* _What you are asked to do_
Go through the material and return every line that contains the string "MLVTAAALVMTSALATAPAQAGTVCNSGRLCLIRPGGETVNVVADSVPGCSTDGGRVFWGYEKLRNRSNRAFTVYHAGAELSRLDPGETISYNTEAVYTMCRWGF".

###

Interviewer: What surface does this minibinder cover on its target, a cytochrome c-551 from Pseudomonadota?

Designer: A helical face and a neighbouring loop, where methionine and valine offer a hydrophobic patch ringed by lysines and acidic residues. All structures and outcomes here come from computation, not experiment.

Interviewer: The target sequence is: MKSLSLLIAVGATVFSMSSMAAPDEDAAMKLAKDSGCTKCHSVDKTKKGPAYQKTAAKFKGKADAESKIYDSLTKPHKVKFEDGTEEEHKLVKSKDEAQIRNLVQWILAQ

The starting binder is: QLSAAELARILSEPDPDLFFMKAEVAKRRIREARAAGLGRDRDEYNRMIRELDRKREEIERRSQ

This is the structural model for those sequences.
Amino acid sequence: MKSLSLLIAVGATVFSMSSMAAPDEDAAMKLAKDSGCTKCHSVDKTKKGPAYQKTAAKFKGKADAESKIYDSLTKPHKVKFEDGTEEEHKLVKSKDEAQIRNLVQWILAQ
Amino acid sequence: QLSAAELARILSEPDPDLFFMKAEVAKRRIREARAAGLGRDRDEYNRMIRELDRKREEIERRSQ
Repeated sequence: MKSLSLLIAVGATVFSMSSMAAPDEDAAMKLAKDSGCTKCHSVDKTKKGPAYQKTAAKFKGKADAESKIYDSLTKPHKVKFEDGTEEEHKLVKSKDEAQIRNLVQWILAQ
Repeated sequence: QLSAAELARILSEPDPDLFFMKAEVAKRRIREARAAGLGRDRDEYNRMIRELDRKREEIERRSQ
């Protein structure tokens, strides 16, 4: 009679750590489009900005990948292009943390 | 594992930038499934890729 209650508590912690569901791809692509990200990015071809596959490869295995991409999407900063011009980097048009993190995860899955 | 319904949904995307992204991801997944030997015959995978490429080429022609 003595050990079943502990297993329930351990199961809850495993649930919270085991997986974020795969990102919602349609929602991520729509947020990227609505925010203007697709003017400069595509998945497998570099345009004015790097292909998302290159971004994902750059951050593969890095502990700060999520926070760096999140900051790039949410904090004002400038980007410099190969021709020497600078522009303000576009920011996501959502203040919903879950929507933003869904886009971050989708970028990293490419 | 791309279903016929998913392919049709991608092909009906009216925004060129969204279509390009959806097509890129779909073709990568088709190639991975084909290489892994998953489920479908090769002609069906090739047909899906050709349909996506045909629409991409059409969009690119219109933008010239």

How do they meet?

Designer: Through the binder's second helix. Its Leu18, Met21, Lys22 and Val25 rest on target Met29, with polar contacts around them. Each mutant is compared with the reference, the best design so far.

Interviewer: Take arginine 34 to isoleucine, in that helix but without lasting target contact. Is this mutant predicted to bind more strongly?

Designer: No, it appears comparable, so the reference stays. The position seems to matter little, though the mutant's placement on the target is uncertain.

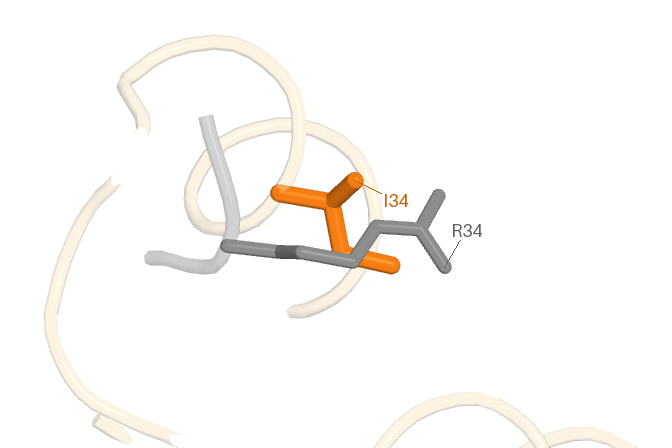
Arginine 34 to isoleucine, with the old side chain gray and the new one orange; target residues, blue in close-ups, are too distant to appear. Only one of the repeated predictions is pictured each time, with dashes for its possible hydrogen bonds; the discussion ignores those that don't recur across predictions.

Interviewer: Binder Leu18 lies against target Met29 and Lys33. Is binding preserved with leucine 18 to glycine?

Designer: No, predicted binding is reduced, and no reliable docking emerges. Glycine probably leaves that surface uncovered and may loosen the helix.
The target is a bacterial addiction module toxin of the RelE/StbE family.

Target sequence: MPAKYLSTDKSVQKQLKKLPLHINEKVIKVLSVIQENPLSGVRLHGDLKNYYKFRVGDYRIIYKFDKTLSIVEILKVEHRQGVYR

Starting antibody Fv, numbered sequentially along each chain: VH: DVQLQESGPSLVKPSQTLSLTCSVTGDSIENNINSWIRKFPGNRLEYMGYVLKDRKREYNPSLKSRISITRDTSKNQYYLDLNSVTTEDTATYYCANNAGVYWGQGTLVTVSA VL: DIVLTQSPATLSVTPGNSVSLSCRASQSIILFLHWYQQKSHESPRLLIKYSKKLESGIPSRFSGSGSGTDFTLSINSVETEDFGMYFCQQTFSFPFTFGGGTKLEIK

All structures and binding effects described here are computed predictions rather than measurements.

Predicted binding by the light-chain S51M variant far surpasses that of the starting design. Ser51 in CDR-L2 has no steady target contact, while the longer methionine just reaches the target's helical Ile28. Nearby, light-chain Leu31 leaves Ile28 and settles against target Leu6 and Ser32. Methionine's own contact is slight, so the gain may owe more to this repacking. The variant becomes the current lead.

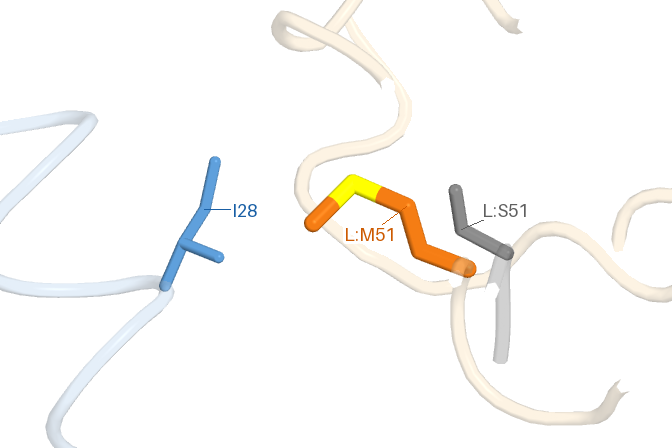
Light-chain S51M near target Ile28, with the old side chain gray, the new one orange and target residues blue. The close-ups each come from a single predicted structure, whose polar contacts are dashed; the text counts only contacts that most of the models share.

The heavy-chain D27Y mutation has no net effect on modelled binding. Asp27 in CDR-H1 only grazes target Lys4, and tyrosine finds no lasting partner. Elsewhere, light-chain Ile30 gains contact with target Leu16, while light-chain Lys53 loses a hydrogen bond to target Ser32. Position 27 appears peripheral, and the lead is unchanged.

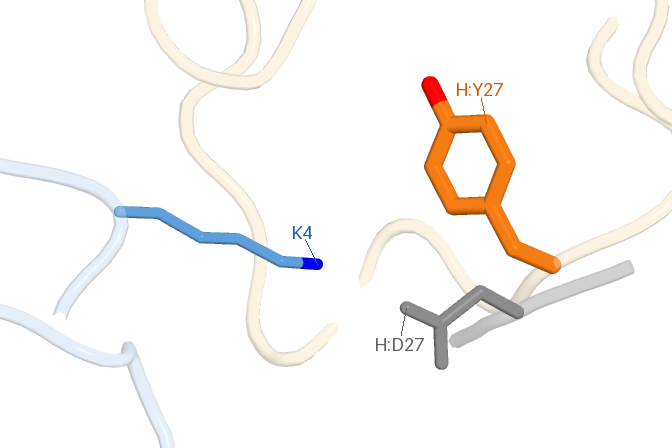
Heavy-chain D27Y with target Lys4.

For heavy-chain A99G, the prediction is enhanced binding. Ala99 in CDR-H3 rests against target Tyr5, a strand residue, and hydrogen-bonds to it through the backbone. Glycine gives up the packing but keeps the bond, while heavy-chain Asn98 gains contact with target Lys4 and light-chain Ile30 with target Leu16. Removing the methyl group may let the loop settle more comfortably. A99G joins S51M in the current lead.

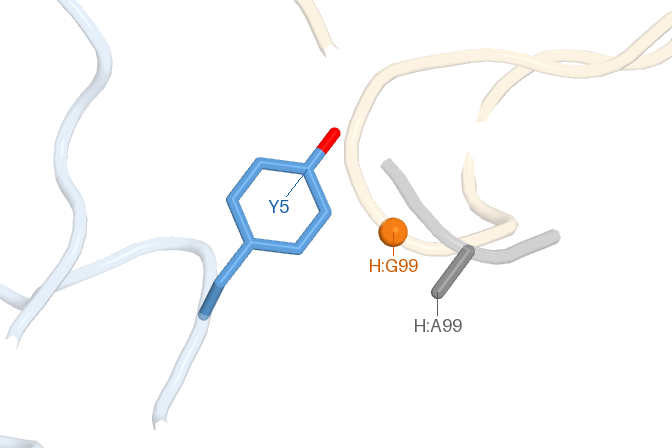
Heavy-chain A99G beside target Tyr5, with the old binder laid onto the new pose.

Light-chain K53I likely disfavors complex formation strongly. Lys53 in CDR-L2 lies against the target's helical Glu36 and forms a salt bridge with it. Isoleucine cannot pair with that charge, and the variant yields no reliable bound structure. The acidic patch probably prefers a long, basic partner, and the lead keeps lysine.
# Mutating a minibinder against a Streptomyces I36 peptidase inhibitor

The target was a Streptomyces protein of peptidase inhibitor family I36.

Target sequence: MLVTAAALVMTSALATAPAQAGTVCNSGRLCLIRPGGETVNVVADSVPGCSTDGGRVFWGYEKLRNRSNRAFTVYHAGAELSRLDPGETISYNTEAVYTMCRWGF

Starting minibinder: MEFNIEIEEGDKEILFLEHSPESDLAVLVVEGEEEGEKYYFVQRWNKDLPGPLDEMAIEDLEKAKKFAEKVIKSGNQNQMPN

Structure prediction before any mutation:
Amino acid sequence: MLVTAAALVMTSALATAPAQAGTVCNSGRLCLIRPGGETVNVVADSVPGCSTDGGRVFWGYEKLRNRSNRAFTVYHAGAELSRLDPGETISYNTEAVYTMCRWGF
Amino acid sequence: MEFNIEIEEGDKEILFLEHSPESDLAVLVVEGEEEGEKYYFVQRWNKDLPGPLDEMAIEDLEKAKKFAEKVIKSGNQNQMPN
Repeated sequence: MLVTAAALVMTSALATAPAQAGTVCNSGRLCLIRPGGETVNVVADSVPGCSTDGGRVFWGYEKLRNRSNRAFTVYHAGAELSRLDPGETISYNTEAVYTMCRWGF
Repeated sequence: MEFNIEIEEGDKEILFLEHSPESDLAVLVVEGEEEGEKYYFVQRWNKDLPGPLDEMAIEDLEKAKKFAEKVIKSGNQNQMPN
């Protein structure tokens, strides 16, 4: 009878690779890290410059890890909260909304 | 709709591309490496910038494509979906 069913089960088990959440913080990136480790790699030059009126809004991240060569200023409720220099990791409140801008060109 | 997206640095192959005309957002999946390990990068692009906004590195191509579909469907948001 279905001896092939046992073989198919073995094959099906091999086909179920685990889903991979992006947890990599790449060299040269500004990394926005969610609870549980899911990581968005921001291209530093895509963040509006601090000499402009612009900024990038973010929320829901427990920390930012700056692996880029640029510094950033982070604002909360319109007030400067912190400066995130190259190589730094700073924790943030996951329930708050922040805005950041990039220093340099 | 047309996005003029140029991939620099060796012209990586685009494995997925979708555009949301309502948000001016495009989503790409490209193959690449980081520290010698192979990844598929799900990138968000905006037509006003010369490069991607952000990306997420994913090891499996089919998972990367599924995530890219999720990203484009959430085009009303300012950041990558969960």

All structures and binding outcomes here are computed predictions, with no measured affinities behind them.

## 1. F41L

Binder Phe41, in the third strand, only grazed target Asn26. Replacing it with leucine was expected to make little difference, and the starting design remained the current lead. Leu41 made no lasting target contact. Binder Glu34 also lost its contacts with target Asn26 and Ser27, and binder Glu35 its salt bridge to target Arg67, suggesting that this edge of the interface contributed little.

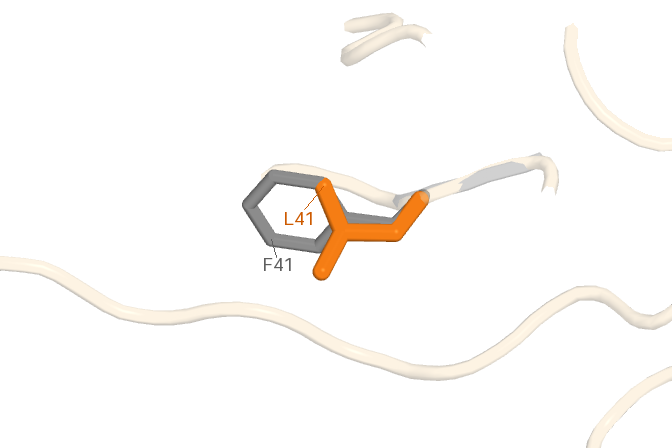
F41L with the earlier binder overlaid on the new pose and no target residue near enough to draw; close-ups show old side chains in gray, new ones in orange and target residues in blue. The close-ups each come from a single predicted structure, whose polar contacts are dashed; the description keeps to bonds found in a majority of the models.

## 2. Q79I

###

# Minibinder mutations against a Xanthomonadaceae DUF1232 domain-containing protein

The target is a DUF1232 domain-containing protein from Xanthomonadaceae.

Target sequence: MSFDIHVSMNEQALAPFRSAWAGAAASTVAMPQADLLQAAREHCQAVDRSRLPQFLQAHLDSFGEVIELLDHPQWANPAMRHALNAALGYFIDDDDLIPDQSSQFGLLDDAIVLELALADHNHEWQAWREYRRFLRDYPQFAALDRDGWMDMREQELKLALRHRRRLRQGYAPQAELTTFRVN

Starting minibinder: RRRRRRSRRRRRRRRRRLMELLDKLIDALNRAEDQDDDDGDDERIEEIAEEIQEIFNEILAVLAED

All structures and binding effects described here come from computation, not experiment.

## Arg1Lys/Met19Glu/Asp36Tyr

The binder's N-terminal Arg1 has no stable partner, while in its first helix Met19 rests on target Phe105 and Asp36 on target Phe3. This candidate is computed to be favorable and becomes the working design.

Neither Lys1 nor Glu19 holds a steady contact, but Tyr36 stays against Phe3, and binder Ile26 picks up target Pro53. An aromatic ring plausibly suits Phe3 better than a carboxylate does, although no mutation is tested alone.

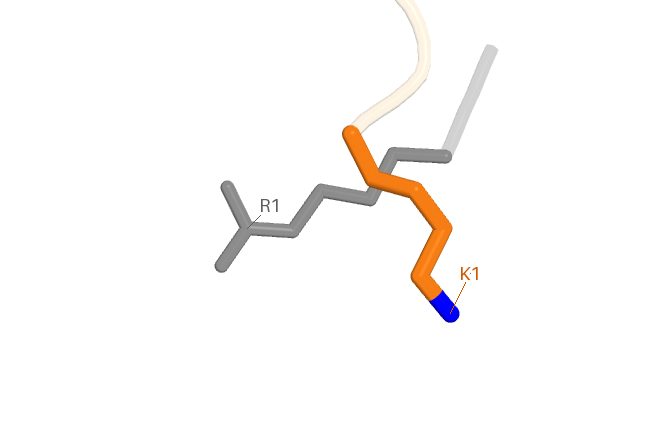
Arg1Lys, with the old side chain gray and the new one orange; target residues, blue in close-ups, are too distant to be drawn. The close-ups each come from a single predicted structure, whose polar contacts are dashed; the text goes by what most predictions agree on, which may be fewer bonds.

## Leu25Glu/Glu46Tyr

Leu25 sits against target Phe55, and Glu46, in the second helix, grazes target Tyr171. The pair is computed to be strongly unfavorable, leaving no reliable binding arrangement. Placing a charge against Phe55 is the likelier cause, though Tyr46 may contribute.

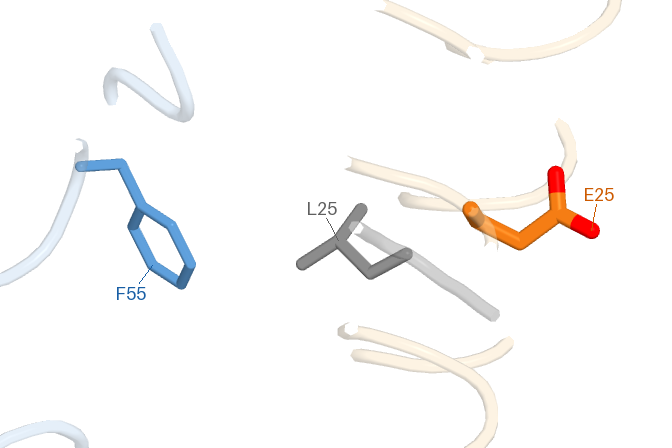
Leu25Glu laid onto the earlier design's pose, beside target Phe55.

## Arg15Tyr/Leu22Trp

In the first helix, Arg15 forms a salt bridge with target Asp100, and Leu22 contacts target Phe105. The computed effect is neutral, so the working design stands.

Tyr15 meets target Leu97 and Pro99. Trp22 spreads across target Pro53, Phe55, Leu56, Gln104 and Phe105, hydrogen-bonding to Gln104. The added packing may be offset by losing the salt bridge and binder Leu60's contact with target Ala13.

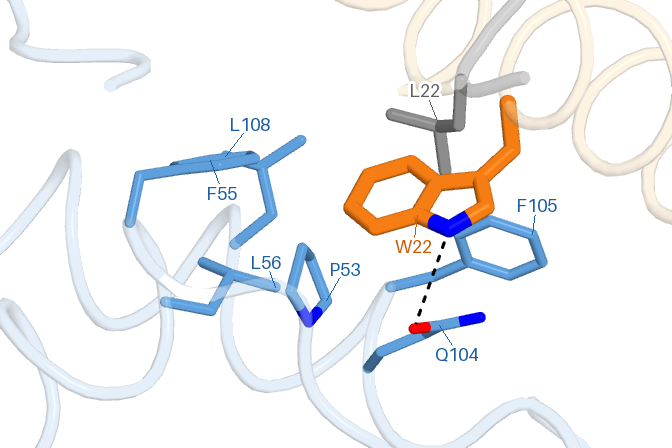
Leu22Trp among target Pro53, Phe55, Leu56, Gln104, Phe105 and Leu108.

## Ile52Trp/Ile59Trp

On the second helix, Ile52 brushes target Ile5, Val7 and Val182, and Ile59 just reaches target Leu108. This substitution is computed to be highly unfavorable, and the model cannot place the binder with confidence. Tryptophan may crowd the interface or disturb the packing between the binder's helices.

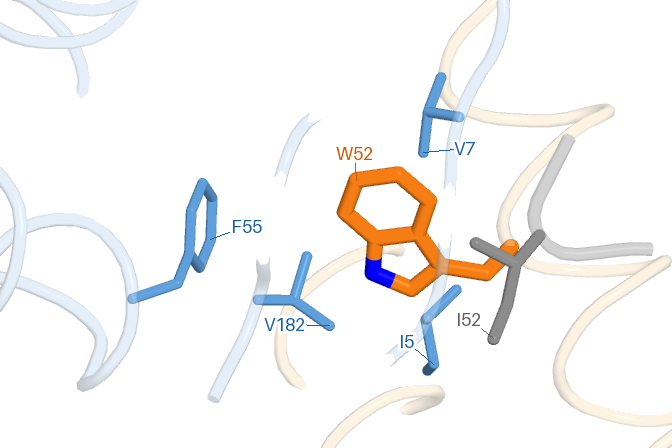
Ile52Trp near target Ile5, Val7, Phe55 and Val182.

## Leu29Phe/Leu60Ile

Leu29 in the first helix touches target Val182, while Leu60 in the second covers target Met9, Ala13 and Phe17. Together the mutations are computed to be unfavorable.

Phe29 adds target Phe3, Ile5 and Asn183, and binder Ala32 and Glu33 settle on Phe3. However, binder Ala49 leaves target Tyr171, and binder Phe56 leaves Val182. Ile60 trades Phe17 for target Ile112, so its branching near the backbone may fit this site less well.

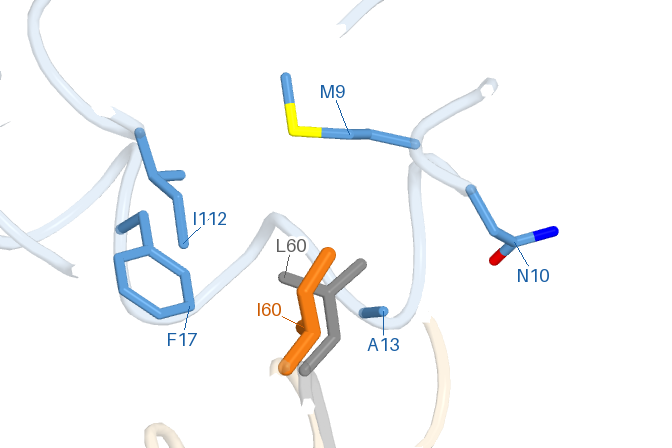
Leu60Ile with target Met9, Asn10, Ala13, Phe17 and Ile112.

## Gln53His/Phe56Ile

###

* _Reply_
Target sequence: MLVTAAALVMTSALATAPAQAGTVCNSGRLCLIRPGGETVNVVADSVPGCSTDGGRVFWGYEKLRNRSNRAFTVYHAGAELSRLDPGETISYNTEAVYTMCRWGF
Amino acid sequence: MLVTAAALVMTSALATAPAQAGTVCNSGRLCLIRPGGETVNVVADSVPGCSTDGGRVFWGYEKLRNRSNRAFTVYHAGAELSRLDPGETISYNTEAVYTMCRWGF
Repeated sequence: MLVTAAALVMTSALATAPAQAGTVCNSGRLCLIRPGGETVNVVADSVPGCSTDGGRVFWGYEKLRNRSNRAFTVYHAGAELSRLDPGETISYNTEAVYTMCRWGF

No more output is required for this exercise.